After flying under the radar for almost 10 years, Paul Mac has returned with his newest album, Holiday From Me. GABBI JOHNSTON reports.
Since the release of his album, Panic Room, in 2005, Paul Mac – Australian electronic pop musician, singer-songwriter and producer – has spent the decade touring, DJing, writing and collaborating on the way to some of his best music yet.
However, he has also spent a lot of his time over that period assisting with other people’s music as well. `The Sydneysider has taken a particular interest in composing music for theatre and film scores, including for Kath And Kimderella. He’s also toured through Europe with his underground project, Stereogamous, and worked with huge Aussie pop names like Kylie Minogue and Sia.
It seems a long time since the release of Panic Room, yet Mac began the early stages of Holiday From Me way back while he was recording and touring with Daniel Johns as The Dissociatives. After putting together musical sketches in tour buses and hotel rooms, he started looking for people to collaborate with and began to record demos.
“I ask people that I really like to help out,” Mac says of his creative process. “Sometimes I come up with a really good verse but no chorus yet, or a good chorus but no verse, so I just invite people I really like to get involved … I guess I don’t work with people I don’t like, or people I think are fake. So I kind of adore everybody on the album because I really believe in them as musicians.”
Mac describes the album as very “break up-y”, as he explored ways to express how he felt about his own break-up during the early stages of the record. When talking to a friend one day, he found himself still hung up on his ex-boyfriend – to which his friend replied, ‘Why are you so upset? He’s just an idiot’. With that conversation in mind, Mac later met up with Megan Washington and said, ‘Okay, let’s write a song called Idiot’.”
Later on came the suggestion Mac collaborate with Kira Puru. After going to one of her shows, Mac invited her to record a song, and then another. “I really loved meeting Kira Puru, and now that we’re doing shows together, it’s been really cool to get to know her,” says Mac. “She’s really fresh.”

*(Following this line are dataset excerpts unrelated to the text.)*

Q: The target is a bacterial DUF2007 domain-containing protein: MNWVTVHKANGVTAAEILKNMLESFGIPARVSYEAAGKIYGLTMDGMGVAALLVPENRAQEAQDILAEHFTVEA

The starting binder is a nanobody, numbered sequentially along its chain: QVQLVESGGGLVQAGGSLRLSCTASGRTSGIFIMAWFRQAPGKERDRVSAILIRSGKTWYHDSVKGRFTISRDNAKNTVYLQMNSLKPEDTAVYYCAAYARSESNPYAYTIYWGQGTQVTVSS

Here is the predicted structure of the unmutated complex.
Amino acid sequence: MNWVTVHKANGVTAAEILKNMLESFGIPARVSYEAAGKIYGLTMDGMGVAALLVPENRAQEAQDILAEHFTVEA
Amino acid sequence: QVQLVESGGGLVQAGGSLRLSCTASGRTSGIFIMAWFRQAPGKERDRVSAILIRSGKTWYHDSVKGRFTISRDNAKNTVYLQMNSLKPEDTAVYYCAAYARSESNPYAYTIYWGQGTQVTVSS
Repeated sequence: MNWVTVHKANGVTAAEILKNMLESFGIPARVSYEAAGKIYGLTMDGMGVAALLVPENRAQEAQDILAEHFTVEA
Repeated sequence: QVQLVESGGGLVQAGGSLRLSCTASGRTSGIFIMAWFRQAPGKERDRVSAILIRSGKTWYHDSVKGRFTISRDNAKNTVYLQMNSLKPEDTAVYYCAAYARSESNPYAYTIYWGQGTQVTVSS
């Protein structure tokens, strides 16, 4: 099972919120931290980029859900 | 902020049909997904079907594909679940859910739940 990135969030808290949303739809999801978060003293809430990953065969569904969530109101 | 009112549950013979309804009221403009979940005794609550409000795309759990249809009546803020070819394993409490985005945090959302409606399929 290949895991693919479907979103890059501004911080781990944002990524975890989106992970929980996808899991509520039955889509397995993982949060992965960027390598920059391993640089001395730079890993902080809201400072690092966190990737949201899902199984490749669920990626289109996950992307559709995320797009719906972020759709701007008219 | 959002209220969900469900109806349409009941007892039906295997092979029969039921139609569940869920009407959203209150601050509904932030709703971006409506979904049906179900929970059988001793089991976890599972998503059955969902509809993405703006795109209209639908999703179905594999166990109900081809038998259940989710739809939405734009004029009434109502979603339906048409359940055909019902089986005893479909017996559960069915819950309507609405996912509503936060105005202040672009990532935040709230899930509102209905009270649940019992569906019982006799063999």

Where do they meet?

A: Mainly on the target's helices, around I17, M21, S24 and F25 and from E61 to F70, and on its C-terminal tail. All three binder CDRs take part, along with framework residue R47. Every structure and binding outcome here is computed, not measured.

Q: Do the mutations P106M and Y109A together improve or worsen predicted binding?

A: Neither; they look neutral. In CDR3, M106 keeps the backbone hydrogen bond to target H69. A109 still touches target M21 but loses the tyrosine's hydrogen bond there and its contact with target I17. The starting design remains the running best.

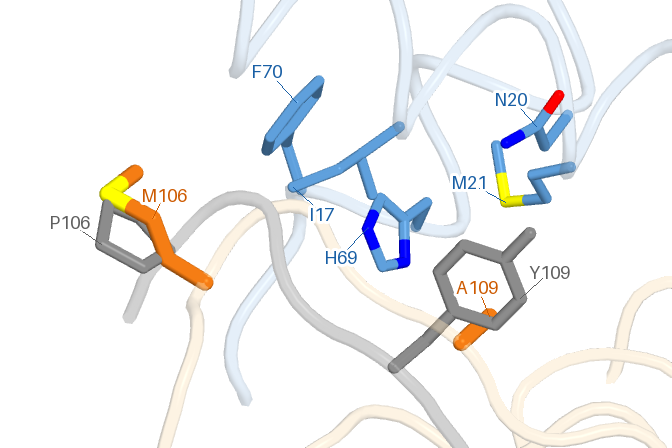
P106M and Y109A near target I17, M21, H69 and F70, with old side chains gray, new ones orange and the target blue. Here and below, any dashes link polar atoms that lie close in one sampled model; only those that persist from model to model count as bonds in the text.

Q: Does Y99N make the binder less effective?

Mac’s collaboration with Brendan Maclean, meanwhile, came about in a more 21st century manner. After meeting on Twitter and catching up for a beer, the two started hanging out and recording demos. One day, while former Faker frontman, Nathan Hudson, was also in town, the trio decided to write a “gay duet” based on the first night you meet someone at a pub and all the dumb questions you ask them. It’s called Frequently Asked Questions.
“It’s like trying different singers, different songs and different angles,” says Mac. “So this album is way more pumping, way more electronic and techy, but it’s still got my thing over the top.”
Yet the question remains: why did we have to wait 10 years before Mac finally released his next album? “You know, I’m such a perfectionist,” he says. “I thought it was finished four years ago, but then I was like, ‘Nah, nah, I’m gonna keep going’.
Then two years ago I thought it was finished, then finally this time around I thought, ‘Yeah. I wouldn’t change a note now’. It’s cool, I really love this album. It’s just Paul Mac.”